Dakwah itu belajar kesabaran, jika ukuran dakwah itu perasaan Rasulullah SAW tidak akan mengajak Abu Thalib menjadi muslim hingga akhir hidup beliau.Dakwah itu menuntut ilmu, manusia akan mendengar pembicaraan yang memiliki hujjah yang kuat. Ia perlu ilmu.Dakwah itu belajar negosiasi, Rasulselalu mencontohkan tentang bagaimana beliau bernegosiasi dengan kabilah kabilh yang datang ke Ka'bah pada musim haji untuk mengajak mereka kepada agama Allah dengan jalan damai dan pemikiran. Dakwah itu manajemen stres, Bagaimana tidak, dakwah bukan perkara yang sepi dari tantangan dan tentangan. Jika bukan karena Allah niscaya sudah banyak pengembang dakwah yang pensiun dan memilih jalur aman.
6        
      Dakwah itu kecerdasan spiritual, dia tidak bisa dilakukan oleh orang orang yang jauh dari Allah. Dia hanya bisa dikerjakan orang-orang ikhlas dan amanah.Dakwah itu kecerdasan ekonomi, betapa banyak pengemban dakwah yang harus mampu menysihkan hartanya untu membiayai dakwah ditengah keterbatasannya dalam ekonomi atau begitu banyak pengemban dakwah yang memakskan diri menjadi orang kaya karena tuntutan dakwah yang membutuhkan biaya yang tidak sedikit. Dakwah itu leadership, pengemban dakwah akan selalu menjadi magnet yang daya tariknya besar terhadap lingkungan sekitar. kalimatnya ditaati dan perbuatannya jadi tolok ukur. Dia menjadi leader secara informal bagi masyarakat. 
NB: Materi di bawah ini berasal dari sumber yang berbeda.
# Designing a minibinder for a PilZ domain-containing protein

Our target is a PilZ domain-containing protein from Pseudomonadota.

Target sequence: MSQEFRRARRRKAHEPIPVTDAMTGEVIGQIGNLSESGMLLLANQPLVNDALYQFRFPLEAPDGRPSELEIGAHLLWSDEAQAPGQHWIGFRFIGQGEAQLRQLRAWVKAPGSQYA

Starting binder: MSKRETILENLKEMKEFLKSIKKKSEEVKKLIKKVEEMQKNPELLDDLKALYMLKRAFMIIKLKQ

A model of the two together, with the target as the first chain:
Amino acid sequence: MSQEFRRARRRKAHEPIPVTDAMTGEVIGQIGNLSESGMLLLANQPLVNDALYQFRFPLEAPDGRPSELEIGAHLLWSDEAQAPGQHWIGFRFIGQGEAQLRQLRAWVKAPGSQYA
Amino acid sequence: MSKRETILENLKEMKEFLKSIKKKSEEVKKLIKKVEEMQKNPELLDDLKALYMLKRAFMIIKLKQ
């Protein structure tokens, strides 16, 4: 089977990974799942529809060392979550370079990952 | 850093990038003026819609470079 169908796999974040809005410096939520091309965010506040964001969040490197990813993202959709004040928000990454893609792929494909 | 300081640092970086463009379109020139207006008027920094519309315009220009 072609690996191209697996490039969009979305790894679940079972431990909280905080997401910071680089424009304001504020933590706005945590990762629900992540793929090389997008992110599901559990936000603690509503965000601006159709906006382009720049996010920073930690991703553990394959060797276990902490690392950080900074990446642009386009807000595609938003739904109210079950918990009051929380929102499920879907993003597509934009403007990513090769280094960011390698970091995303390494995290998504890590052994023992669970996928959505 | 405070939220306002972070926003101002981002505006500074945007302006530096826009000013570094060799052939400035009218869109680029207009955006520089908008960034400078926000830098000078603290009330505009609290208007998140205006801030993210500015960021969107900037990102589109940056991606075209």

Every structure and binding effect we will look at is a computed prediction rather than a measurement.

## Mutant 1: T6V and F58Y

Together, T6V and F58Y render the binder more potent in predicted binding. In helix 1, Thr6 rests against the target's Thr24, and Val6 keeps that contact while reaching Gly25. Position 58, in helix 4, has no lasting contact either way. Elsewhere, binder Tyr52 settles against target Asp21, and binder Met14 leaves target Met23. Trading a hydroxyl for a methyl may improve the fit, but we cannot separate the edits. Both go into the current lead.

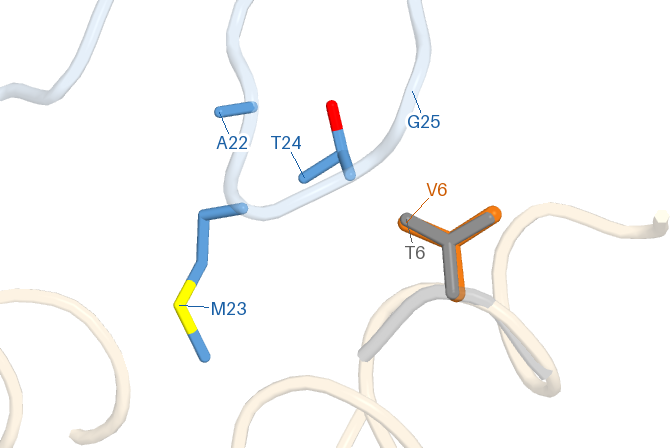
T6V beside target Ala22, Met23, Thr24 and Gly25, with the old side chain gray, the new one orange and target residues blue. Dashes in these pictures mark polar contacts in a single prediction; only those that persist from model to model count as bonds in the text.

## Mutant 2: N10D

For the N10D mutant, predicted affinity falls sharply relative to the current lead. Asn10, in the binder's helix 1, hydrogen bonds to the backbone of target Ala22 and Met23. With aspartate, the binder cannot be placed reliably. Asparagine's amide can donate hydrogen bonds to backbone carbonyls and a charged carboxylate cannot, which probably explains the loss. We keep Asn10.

        Dakwah itu kepedulian, seorang pengemban dakwah adlah orang yang peduli dengan keadaan masyarakat. Ia berusaha mencari solusi untuk kebaikan masyarakat tanpa meminta balasan.   Dakwah itu cinta. seprang pengemban dakwah akan menyeru manusia ke jalan keselamatan, mengingatkan yang lupa, mendoakannya di keheningan malam di saat manusia lelap dalam mimpinya, ia memohon kepada Allah agar umat ini diselamatkan. ia amat mencintai ummat.     Dakwah itu ilmu komunikasi, menyampaikan hukum Allah perlu kemmpuan komunikasi yang baik, pengemban dakwah mesti menguasai teknik komunikasi agar tidak terjadi perselisihan paham yang justru memecah belah umat. Teramat banyak pelajaran berharga dalam dakwah. Pelajaran yang tak ternilai bagi kemaslahatan hidup manusia. Maka tidak berlebihan jika dikatakan bahwa dakwah adalah darah dalam tubuh umat. Nyawa dalam jiwa umat.
       
    Maka Jika ukuran DAKWAH itu PERASAAN, Rasulullah SAW sudah berhenti dakwah ketika bertubi tubinya ujian. Jika ukuran DAKWAH itu SEMANGAT, Rasulullah SAW akan berhenti dakwah ketika Khadijah dan Abu Thalib wafat. Jika ukuran DAKWAH itu KESIBUKAN, Abdurrahman Bin Auf berhenti dakwah karena sibuk berdagang. Jika ukuran DAKWAH itu KENYAMANAN, Mus'ab bin Umair tidak akan meninggalkan kemewahan dunianya untuk berjuang.

2   Jadi, DAKWAH itu BELAJAR. Belajar SABAR menghadapi ujian. Belajar MANAJEMEN STRESS ketika ditempa tekanan. Belajar LEADERSHIP ketika mengharuskan kita membagi perhatian.  Belajar ilmu POLITIK ketika kita meraih kepercayaan untuk memimpin masyarakat mengejawantahkan aturan Islam. Masihkah kita sekarang bertanya, buat apa dakwah, dapat apa dari dakwah??